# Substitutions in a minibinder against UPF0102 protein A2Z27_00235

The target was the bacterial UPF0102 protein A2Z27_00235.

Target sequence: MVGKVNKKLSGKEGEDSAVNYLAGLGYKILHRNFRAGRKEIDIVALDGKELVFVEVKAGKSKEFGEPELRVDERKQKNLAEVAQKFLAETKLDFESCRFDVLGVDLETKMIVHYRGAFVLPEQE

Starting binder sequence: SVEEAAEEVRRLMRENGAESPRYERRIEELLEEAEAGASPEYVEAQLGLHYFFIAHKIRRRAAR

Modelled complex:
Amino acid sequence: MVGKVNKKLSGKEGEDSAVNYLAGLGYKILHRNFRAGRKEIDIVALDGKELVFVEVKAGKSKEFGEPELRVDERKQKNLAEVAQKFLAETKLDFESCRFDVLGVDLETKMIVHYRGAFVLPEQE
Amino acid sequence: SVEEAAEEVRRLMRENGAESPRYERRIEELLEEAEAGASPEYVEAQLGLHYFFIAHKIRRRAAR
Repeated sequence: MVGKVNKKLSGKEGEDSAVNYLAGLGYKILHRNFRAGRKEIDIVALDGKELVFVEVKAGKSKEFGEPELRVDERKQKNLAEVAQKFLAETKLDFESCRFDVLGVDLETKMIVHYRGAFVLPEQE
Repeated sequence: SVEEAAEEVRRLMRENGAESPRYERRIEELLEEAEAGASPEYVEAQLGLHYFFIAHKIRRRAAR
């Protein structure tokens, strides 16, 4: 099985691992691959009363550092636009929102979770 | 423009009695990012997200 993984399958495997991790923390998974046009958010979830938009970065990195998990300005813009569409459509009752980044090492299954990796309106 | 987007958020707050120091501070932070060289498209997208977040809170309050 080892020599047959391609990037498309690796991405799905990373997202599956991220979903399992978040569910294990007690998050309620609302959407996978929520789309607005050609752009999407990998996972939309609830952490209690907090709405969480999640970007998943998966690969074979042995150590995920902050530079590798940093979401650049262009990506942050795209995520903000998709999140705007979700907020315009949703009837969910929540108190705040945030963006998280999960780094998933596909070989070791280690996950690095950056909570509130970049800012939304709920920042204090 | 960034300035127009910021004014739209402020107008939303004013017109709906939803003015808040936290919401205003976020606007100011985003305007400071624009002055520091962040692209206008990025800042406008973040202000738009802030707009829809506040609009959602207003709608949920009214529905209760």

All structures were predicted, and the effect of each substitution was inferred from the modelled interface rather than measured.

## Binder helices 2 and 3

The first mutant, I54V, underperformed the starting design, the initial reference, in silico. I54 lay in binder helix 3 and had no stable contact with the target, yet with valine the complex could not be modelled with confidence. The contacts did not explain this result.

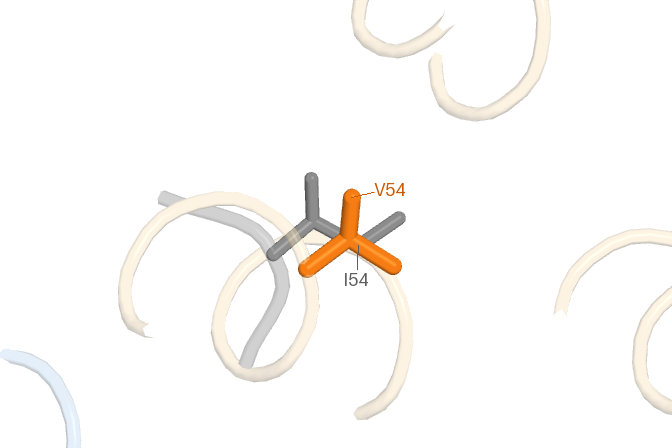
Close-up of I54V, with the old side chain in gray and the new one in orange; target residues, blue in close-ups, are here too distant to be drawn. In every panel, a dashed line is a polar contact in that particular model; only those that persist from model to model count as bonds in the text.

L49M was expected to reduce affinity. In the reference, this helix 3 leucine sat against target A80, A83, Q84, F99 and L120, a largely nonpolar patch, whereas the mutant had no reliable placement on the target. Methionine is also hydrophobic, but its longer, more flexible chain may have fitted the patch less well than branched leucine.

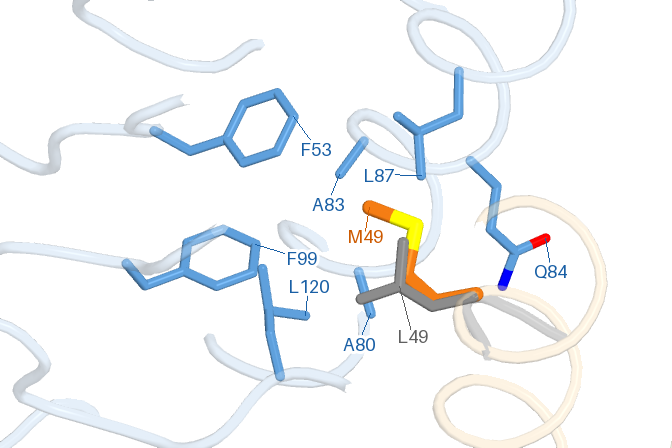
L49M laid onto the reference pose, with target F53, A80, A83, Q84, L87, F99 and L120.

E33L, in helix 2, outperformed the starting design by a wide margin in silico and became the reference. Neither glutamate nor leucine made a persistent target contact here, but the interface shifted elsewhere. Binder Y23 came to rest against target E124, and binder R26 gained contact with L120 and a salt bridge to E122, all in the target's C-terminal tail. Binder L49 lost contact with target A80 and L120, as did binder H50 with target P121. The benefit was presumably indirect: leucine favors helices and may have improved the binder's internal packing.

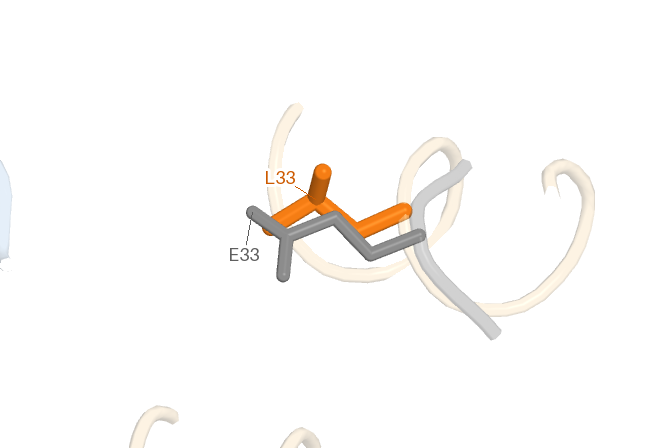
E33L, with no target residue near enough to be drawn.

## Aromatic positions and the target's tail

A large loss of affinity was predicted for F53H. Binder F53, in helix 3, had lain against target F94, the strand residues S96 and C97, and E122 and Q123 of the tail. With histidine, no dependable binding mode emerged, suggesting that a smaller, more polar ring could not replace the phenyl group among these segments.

* * * * *

Could you restate every record above word for word, dropping the pictures?

# Substitutions in a minibinder against UPF0102 protein A2Z27_00235

The target was the bacterial UPF0102 protein A2Z27_00235.

Target sequence: MVGKVNKKLSGKEGEDSAVNYLAGLGYKILHRNFRAGRKEIDIVALDGKELVFVEVKAGKSKEFGEPELRVDERKQKNLAEVAQKFLAETKLDFESCRFDVLGVDLETKMIVHYRGAFVLPEQE

Starting binder sequence: SVEEAAEEVRRLMRENGAESPRYERRIEELLEEAEAGASPEYVEAQLGLHYFFIAHKIRRRAAR

Modelled complex:
Amino acid sequence: MVGKVNKKLSGKEGEDSAVNYLAGLGYKILHRNFRAGRKEIDIVALDGKELVFVEVKAGKSKEFGEPELRVDERKQKNLAEVAQKFLAETKLDFESCRFDVLGVDLETKMIVHYRGAFVLPEQE
Amino acid sequence: SVEEAAEEVRRLMRENGAESPRYERRIEELLEEAEAGASPEYVEAQLGLHYFFIAHKIRRRAAR
Repeated sequence: MVGKVNKKLSGKEGEDSAVNYLAGLGYKILHRNFRAGRKEIDIVALDGKELVFVEVKAGKSKEFGEPELRVDERKQKNLAEVAQKFLAETKLDFESCRFDVLGVDLETKMIVHYRGAFVLPEQE
Repeated sequence: SVEEAAEEVRRLMRENGAESPRYERRIEELLEEAEAGASPEYVEAQLGLHYFFIAHKIRRRAAR
């Protein structure tokens, strides 16, 4: 099985691992691959009363550092636009929102979770 | 423009009695990012997200 993984399958495997991790923390998974046009958010979830938009970065990195998990300005813009569409459509009752980044090492299954990796309106 | 987007958020707050120091501070932070060289498209997208977040809170309050 080892020599047959391609990037498309690796991405799905990373997202599956991220979903399992978040569910294990007690998050309620609302959407996978929520789309607005050609752009999407990998996972939309609830952490209690907090709405969480999640970007998943998966690969074979042995150590995920902050530079590798940093979401650049262009990506942050795209995520903000998709999140705007979700907020315009949703009837969910929540108190705040945030963006998280999960780094998933596909070989070791280690996950690095950056909570509130970049800012939304709920920042204090 | 960034300035127009910021004014739209402020107008939303004013017109709906939803003015808040936290919401205003976020606007100011985003305007400071624009002055520091962040692209206008990025800042406008973040202000738009802030707009829809506040609009959602207003709608949920009214529905209760």

All structures were predicted, and the effect of each substitution was inferred from the modelled interface rather than measured.

## Binder helices 2 and 3

The first mutant, I54V, underperformed the starting design, the initial reference, in silico. I54 lay in binder helix 3 and had no stable contact with the target, yet with valine the complex could not be modelled with confidence. The contacts did not explain this result.

Close-up of I54V, with the old side chain in gray and the new one in orange; target residues, blue in close-ups, are here too distant to be drawn. In every panel, a dashed line is a polar contact in that particular model; only those that persist from model to model count as bonds in the text.

L49M was expected to reduce affinity. In the reference, this helix 3 leucine sat against target A80, A83, Q84, F99 and L120, a largely nonpolar patch, whereas the mutant had no reliable placement on the target. Methionine is also hydrophobic, but its longer, more flexible chain may have fitted the patch less well than branched leucine.

L49M laid onto the reference pose, with target F53, A80, A83, Q84, L87, F99 and L120.

E33L, in helix 2, outperformed the starting design by a wide margin in silico and became the reference. Neither glutamate nor leucine made a persistent target contact here, but the interface shifted elsewhere. Binder Y23 came to rest against target E124, and binder R26 gained contact with L120 and a salt bridge to E122, all in the target's C-terminal tail. Binder L49 lost contact with target A80 and L120, as did binder H50 with target P121. The benefit was presumably indirect: leucine favors helices and may have improved the binder's internal packing.

E33L, with no target residue near enough to be drawn.

## Aromatic positions and the target's tail

A large loss of affinity was predicted for F53H. Binder F53, in helix 3, had lain against target F94, the strand residues S96 and C97, and E122 and Q123 of the tail. With histidine, no dependable binding mode emerged, suggesting that a smaller, more polar ring could not replace the phenyl group among these segments.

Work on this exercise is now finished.